Hydrogen sulfide (H(2)S), an important endogenous signaling molecule, has a significant neuroprotective role in the central nervous system. In this study, we examined the protective effects of exogenous H(2)S against intracerebral hemorrhage (ICH), as well as its underlying mechanisms. We investigated the effects of exogenous H(2)S on ICH using Western blotting, injury volume, measurement of brain edema, propidium iodide (PI) staining, and behavior assessment, respectively. We found that endogenous H(2)S production was downregulated in the brain after ICH, which is caused by the decrease in cystathionine β-synthase (CBS) as the predominant cerebral H(2)S-generating enzyme in the brain. Treatment with sodium hydrosulfide (NaHS; an H(2)S producer) could restore the H(2)S production and the expression of CBS. NaHS could also attenuate brain edema, injury volume, and neurological deficits in the Morris water maze test after ICH. Western blotting results indicated that H(2)S pretreatment reversed the increase in caspase 3 cleavage and the decrease in Bcl-2, suppressed the activation of autophagy marker (LC3II and Beclin-1), and maintained the p62 level in injured striatum post-ICH. However, H(2)S could not restore brain CBS expression and H(2)S content, reduce brain edema, and improve motor performance and memory function after ICH through modulating autophagy and apoptosis when pretreated with the CBS inhibitor aminooxyacetic acid (AOAA).
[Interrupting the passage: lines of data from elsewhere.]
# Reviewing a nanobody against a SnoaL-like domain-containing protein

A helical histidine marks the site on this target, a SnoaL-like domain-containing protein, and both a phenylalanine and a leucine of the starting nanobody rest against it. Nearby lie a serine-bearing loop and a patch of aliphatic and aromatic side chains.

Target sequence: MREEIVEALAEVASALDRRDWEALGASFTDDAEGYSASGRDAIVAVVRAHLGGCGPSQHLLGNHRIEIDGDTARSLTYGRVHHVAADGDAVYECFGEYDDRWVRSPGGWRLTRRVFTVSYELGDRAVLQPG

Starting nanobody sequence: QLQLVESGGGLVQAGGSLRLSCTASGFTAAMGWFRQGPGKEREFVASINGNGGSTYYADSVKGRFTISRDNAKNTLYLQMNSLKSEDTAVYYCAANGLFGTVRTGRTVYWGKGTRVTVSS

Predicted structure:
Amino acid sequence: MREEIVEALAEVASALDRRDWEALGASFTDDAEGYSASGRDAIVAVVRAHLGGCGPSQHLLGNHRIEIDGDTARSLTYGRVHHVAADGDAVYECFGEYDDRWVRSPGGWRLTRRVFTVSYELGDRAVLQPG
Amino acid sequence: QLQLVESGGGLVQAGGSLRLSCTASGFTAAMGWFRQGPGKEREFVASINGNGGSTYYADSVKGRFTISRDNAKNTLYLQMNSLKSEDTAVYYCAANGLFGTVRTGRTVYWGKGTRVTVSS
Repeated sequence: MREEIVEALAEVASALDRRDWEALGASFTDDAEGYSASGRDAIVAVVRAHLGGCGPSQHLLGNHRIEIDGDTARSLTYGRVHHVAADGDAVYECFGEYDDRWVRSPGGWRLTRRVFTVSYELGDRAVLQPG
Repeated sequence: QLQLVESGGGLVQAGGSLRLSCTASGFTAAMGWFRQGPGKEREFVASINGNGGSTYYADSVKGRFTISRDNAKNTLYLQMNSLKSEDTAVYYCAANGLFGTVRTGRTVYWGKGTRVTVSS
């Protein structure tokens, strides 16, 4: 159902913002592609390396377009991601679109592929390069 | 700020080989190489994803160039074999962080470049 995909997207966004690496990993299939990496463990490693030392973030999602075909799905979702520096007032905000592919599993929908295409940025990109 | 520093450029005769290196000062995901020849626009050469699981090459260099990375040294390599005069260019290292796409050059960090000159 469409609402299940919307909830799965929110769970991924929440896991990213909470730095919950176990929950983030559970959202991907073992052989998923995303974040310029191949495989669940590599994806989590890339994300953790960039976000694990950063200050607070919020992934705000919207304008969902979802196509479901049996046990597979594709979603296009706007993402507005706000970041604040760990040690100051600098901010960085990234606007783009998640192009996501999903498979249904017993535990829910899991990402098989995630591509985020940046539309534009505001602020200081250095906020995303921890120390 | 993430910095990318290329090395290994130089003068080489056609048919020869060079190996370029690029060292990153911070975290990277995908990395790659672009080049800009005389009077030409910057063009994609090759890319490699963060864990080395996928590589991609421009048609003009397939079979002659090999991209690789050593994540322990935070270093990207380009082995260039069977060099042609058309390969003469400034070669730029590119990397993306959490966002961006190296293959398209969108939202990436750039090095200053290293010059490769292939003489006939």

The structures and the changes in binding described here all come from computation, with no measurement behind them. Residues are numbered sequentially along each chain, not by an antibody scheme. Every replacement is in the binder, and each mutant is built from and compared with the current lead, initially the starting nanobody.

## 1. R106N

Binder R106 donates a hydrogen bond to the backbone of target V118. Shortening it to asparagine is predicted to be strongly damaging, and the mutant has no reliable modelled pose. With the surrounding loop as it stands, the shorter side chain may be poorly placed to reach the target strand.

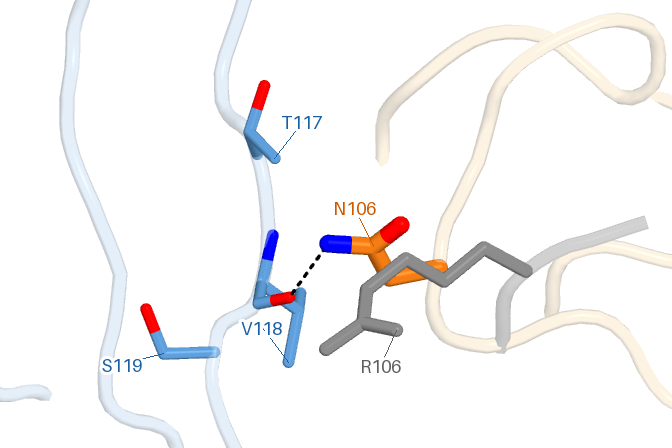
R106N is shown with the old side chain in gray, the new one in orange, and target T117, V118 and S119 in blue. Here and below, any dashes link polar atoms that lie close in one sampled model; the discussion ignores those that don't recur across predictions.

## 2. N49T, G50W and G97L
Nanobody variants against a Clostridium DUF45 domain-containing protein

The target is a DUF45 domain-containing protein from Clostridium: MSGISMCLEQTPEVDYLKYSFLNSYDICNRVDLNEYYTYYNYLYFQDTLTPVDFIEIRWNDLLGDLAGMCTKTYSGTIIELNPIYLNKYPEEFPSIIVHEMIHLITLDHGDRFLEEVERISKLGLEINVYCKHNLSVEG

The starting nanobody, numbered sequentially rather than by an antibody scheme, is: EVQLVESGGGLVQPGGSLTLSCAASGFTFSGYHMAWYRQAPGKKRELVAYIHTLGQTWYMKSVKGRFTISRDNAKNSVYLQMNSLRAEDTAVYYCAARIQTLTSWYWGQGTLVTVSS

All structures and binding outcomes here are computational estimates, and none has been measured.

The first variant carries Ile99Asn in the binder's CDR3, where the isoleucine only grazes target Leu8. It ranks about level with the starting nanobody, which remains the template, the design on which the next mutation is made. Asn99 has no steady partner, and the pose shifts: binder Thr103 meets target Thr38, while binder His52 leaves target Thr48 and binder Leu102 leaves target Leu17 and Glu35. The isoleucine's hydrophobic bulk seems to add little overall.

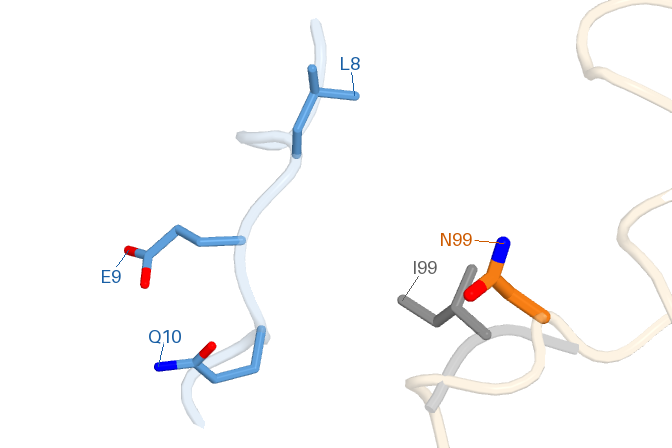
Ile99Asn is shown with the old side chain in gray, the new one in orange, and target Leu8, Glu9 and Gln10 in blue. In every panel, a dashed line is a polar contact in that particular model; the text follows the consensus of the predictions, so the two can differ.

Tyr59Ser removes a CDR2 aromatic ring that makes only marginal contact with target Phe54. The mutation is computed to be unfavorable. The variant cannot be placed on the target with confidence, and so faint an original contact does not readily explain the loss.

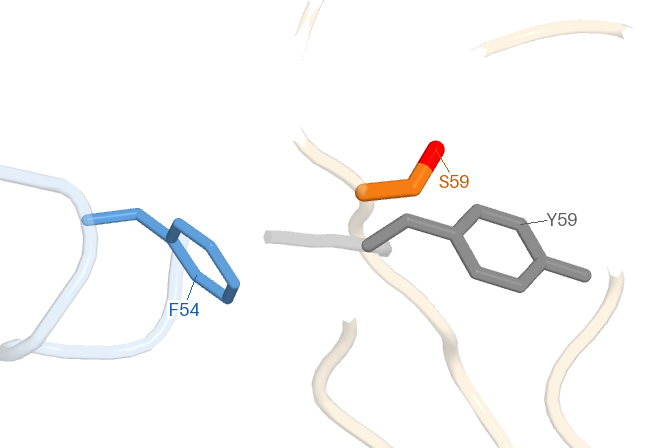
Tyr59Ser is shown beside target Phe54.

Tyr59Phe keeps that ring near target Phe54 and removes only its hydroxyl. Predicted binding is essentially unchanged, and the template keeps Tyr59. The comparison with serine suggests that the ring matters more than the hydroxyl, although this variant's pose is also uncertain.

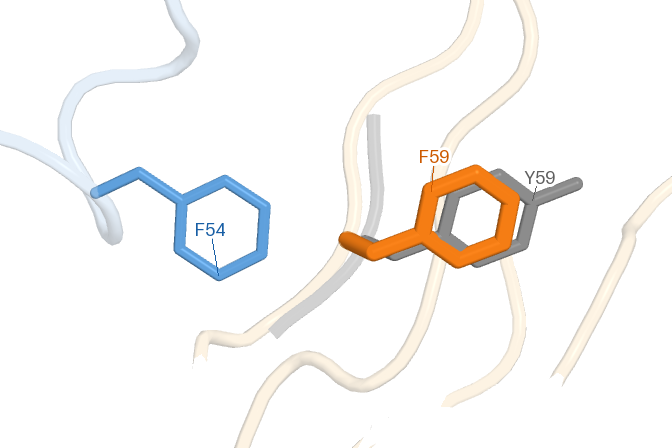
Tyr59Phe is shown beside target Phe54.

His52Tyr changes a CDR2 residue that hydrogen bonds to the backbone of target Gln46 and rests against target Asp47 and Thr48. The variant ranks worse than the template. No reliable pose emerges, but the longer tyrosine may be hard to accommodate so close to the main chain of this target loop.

We also found that AOAA reduced the endogenous H(2)S production through inhibiting the enzyme activity of CBS rather than modulating the expression of CBS protein level. These present results indicate that H(2)S may possess potential therapeutic value in the treatment of brain injury after ICH, and the protective effect of exogenous H(2)S against ICH may be not a direct action but an indirect effect through inducing endogenous H(2)S metabolism responses.